The most striking differences between AYAs and older adults were observed with clinical stage and tumor thickness (Table IIIa). In the adjusted age-group-specific models, the AYA HR for Stage IV melanoma was 20.39 (95%CI: 13.30–31.20), much larger than the older adult HR for Stage IV melanoma which was 10.79 (95%CI: 9.33–12.48) versus in situ/Stage1 melanoma. The AYA HR for thick tumors ≥4.00mm was 5.58 (95%CI: 3.56–8.73), again larger than the older adult HR of 2.87 (95%CI: 2.49–3.31). Melanoma-specific survival estimates (Mendeley Supplementary Table IIIb) and analyses restricted to NHW cases (Mendeley Supplementary Tables Va and Vb) were conducted for sensitivity analysis. NHW-restricted all-cause estimates generally supported the primary analyses; melanoma-specific estimates may be biased by inconsistent cancer-site-specific death coding procedures, warranting caution.

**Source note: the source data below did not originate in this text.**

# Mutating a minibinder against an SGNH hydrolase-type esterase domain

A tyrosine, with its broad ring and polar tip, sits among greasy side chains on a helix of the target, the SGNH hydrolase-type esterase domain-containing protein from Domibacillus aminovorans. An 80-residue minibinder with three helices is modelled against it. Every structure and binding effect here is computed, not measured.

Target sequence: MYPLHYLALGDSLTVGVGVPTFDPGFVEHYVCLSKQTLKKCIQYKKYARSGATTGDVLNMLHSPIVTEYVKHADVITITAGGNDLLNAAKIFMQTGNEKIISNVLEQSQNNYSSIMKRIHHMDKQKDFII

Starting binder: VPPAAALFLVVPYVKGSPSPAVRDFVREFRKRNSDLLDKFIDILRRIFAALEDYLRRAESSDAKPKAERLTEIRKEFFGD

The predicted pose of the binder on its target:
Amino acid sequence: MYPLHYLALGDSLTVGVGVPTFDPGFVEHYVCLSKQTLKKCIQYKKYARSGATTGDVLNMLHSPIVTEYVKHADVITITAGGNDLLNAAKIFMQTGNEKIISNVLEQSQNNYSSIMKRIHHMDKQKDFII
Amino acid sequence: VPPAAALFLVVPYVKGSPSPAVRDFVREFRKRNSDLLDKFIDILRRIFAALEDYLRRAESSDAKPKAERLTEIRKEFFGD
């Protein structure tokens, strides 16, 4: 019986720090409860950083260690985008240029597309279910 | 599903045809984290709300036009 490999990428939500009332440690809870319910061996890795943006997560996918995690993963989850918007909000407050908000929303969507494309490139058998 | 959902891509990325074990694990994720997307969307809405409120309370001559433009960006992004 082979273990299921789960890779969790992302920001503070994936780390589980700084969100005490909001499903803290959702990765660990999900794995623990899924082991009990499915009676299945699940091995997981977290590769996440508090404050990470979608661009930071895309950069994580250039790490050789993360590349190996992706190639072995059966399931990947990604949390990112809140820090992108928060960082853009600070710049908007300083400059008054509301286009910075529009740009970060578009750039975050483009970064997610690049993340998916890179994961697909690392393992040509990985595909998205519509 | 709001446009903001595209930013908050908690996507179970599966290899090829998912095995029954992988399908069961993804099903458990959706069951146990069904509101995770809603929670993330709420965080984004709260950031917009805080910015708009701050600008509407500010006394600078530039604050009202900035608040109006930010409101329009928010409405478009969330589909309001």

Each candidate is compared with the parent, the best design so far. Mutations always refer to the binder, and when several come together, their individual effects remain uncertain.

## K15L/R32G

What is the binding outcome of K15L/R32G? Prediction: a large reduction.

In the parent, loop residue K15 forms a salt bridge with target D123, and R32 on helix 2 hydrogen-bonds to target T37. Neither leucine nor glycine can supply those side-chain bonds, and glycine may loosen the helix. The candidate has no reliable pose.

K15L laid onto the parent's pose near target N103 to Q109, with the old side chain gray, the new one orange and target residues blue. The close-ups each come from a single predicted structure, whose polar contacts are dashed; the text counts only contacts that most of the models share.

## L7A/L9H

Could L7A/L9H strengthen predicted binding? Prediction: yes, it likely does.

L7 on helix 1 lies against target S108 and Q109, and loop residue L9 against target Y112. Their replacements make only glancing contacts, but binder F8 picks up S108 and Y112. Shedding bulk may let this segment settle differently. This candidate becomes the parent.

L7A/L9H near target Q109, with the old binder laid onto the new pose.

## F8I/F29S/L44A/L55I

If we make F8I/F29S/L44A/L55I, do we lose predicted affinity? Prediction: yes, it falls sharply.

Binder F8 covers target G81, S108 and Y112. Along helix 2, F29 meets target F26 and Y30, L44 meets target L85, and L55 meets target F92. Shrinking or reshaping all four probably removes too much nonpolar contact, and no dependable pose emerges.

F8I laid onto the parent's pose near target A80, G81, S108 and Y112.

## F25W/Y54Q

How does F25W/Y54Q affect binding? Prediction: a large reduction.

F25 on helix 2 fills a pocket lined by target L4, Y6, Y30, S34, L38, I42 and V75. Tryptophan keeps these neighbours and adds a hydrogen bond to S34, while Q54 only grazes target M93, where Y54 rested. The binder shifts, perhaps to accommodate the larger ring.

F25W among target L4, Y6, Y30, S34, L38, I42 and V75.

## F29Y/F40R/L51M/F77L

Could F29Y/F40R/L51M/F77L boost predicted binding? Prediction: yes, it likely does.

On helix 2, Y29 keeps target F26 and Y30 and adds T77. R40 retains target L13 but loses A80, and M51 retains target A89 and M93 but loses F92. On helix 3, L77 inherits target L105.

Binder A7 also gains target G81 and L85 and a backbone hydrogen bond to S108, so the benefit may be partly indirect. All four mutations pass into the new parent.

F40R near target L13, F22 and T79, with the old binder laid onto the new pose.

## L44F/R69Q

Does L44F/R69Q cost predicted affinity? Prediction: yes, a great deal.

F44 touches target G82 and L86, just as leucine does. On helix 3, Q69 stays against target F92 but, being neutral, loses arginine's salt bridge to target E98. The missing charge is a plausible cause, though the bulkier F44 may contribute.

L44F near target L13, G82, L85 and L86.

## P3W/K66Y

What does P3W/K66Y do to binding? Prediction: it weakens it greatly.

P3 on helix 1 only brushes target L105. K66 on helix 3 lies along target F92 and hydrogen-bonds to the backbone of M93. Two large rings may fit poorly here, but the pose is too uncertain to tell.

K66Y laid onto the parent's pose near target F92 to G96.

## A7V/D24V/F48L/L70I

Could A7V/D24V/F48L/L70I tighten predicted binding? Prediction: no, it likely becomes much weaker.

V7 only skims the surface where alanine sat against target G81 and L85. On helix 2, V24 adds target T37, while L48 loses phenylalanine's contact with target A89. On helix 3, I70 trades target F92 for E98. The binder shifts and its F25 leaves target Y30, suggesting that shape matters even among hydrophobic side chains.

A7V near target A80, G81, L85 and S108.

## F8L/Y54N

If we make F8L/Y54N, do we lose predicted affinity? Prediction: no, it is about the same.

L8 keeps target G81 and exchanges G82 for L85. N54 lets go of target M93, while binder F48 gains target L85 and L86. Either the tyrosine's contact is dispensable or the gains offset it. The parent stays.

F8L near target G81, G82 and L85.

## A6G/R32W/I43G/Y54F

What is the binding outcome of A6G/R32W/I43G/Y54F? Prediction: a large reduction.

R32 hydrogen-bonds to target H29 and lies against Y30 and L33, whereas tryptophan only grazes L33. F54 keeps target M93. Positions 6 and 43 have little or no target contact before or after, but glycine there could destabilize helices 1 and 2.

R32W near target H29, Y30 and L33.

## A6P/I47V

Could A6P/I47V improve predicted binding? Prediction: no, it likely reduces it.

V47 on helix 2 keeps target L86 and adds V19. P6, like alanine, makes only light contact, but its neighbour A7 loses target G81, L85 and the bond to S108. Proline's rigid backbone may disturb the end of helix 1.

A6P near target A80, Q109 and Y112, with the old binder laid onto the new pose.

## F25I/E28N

Kaplan Meier Plots (absolute survival).
Age-group and stage-specific survival curves by sex are shown (Figure 1, all-cause; see Mendeley Supplementary Figure 2, melanoma-specific). AYAs had better survival than older adults when detected at Stage I (p <.0001 for AYA males or females vs. older adult counterparts), Stage II (AYA males, p=0.007; AYA females p=0.129 vs older adult counterparts), and Stage III (p <.0001 for AYA males or females vs. older adult counterparts). The exception was for Stage IV disease. In Figure 1 (males, left panel), the survival curve for Stage IV AYA males crosses the curve for older adult males. At five years post-diagnosis, survival is low (<20%) and there is no longer an observable difference between younger and older adult males. A stronger survival disparity for males versus females occurred within AYA patients at every stage of disease. Up to an 11% difference in 5-year survival occurred with Stage III disease (73 vs. 84% for AYA males and females, respectively). AYA males remained at a 5% survival disadvantage with Stage IV disease (20 vs. 25% for males and females, respectively).
Figure 1. Melanoma Patients and Age-Group-Specific Survival (All Cause).
Probability of survival since diagnosis in patients with cutaneous melanoma by age group and clinical stage, stratified by sex, from the California Cancer Registry (2004–2015 with follow-up through 2017).
DISCUSSION
Our knowledge about factors impacting AYA melanoma survival has been limited by studies primarily focusing on older adults, limiting the visibility of age-group-specific differences. In this large study of melanoma from the population-based records of the California Cancer Registry, we examined survival among 12,505 AYA patients (diagnosed at ages 15–39) and 69,092 older adults (diagnosed at ages 40–64). We observed worse survival outcomes among AYA patients with Stage IV melanoma, thick tumors (≥4mm), and public insurance than observed among older adults. These disparities persisted after adjustment for sociodemographic and tumor characteristics.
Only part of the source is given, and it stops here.